夜里沈幼安做了个噩梦,梦见重伤的琴歌抱着自己在火海里穿行,因为脚下不慎绊到了一块儿倒塌的废墟房梁,于是两个人齐刷刷的滚出老远去,琴歌护着她的腰,护着她的头,平时能说会道的那张嘴此刻却是连声吃痛的闷哼都发不出来,紧紧抿住的唇边全是藏不住的血迹溢出。
“琴歌,琴歌,琴歌……呃。”
沈幼安的额头全是细汗,白远知替她摇着扇子还得抓着她那四处乱晃的手指头,像是在安抚,他轻声道:“我在,我在呢。
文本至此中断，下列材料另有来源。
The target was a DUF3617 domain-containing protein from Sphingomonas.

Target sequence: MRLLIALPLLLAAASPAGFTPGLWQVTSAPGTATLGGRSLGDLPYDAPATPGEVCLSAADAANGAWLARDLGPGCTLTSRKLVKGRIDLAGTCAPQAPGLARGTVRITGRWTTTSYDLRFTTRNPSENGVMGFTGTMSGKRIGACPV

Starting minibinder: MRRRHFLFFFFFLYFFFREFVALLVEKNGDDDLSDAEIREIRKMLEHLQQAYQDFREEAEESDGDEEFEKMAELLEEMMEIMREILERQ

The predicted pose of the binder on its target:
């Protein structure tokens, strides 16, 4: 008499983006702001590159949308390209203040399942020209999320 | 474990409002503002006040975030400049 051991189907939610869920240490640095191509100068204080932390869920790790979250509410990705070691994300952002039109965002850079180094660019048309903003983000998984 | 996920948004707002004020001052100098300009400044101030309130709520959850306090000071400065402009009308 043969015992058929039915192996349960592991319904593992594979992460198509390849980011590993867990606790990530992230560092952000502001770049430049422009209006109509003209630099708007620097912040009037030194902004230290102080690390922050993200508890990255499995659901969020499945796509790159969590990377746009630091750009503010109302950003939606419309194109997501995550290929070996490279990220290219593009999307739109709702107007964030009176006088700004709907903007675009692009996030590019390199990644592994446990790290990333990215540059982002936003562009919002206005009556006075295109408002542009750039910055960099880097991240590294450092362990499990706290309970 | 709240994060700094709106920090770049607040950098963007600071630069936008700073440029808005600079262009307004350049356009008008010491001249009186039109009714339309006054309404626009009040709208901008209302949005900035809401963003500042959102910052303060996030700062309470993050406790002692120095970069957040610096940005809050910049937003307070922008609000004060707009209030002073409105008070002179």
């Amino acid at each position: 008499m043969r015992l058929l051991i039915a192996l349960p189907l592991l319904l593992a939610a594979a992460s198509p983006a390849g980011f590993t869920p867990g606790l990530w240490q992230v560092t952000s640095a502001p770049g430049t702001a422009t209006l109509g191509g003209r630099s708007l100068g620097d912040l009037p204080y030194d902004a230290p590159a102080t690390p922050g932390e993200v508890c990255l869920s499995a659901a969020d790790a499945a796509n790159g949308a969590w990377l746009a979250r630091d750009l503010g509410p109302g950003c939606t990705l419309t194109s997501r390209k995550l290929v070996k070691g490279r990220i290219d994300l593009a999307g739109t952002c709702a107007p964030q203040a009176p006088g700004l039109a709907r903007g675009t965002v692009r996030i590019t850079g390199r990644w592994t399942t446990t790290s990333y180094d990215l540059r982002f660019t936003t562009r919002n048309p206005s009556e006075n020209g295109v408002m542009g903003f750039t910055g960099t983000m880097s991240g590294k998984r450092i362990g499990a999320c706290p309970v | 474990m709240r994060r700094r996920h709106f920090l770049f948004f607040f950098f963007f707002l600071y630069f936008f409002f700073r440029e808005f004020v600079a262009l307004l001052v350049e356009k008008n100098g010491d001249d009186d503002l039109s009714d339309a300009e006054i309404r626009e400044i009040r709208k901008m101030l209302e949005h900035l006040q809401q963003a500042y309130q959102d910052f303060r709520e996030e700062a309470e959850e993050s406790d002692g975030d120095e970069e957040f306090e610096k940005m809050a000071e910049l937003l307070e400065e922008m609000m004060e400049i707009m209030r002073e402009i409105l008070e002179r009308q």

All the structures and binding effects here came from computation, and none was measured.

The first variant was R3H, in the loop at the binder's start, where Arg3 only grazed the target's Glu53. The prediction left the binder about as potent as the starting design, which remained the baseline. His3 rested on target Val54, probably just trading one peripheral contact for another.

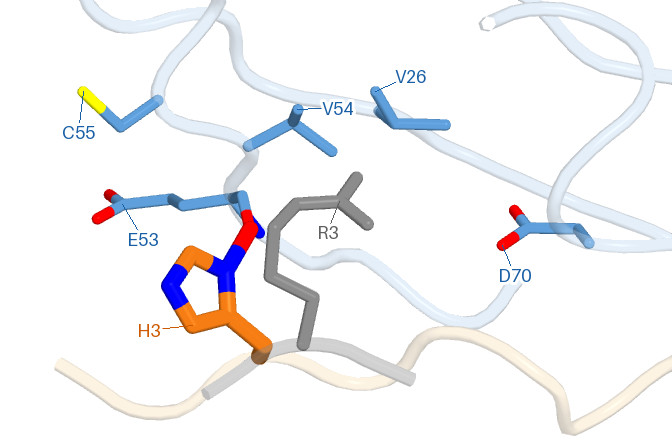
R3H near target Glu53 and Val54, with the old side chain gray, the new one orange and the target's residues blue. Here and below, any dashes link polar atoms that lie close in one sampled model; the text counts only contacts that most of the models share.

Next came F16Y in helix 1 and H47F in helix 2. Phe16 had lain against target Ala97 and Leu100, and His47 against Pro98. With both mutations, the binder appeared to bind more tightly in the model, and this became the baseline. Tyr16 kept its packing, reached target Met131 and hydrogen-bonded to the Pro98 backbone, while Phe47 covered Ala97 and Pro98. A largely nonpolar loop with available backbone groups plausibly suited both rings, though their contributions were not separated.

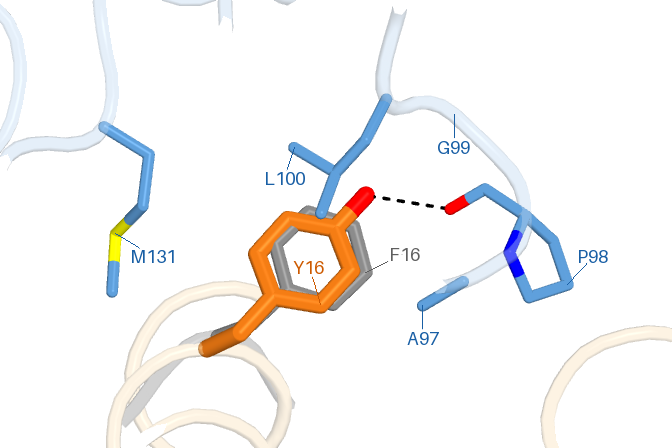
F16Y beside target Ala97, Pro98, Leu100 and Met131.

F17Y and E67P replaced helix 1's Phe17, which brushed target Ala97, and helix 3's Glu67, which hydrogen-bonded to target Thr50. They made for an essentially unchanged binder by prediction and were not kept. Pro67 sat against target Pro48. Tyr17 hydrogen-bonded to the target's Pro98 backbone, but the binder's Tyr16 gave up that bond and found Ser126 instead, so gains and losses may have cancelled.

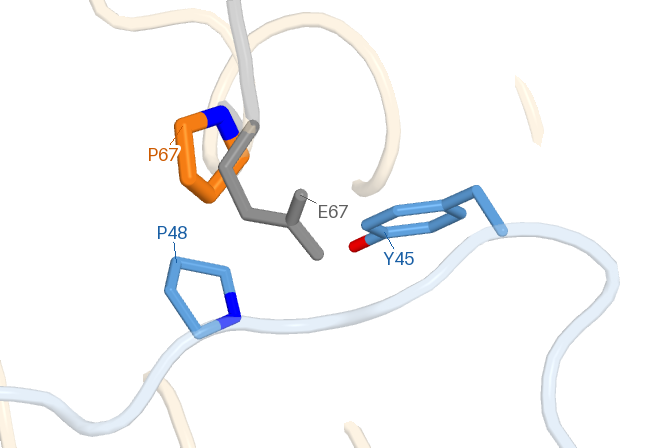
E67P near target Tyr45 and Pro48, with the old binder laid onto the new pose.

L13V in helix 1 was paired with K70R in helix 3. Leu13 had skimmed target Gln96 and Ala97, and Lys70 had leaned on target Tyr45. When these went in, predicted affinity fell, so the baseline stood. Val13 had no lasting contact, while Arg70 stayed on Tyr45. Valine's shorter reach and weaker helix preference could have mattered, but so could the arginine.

”
沈幼安抓着白远知的手,情绪这才逐渐安稳下来不少,她嘴里默念些奇奇怪怪的话,白远知也没去听,只是看着那张苍白的脸,觉得有些心疼。
第二日慕敛晴黑着脸踹门进来送药的时候,看见的就是白远知和沈幼安这一对‘狗男女’不知廉耻的滚在了一处,说不上心里是什么滋味,沈幼安身边没了沈幻灵她应该高兴才是,可是这么多年的纠缠和折磨却是已经让慕敛晴见不得沈幼安过的有丝毫好过自己,凭什么自己就是个爱而不得,凭什么沈幼安身边的男人来来去去那么多,每一个都愿意死心塌地的守着她?
手中的药碗砸倒地上,发出一声脆响来。
沈幼安被惊醒,白远知却只是在另一侧不耐烦的扭了扭身子,然后继续侧身睡着,沈幼安知道慕敛晴找过来不会有好事,她不想当着白远知的面儿和这个女人起冲突,起了身,穿了鞋,便朝屋外走去。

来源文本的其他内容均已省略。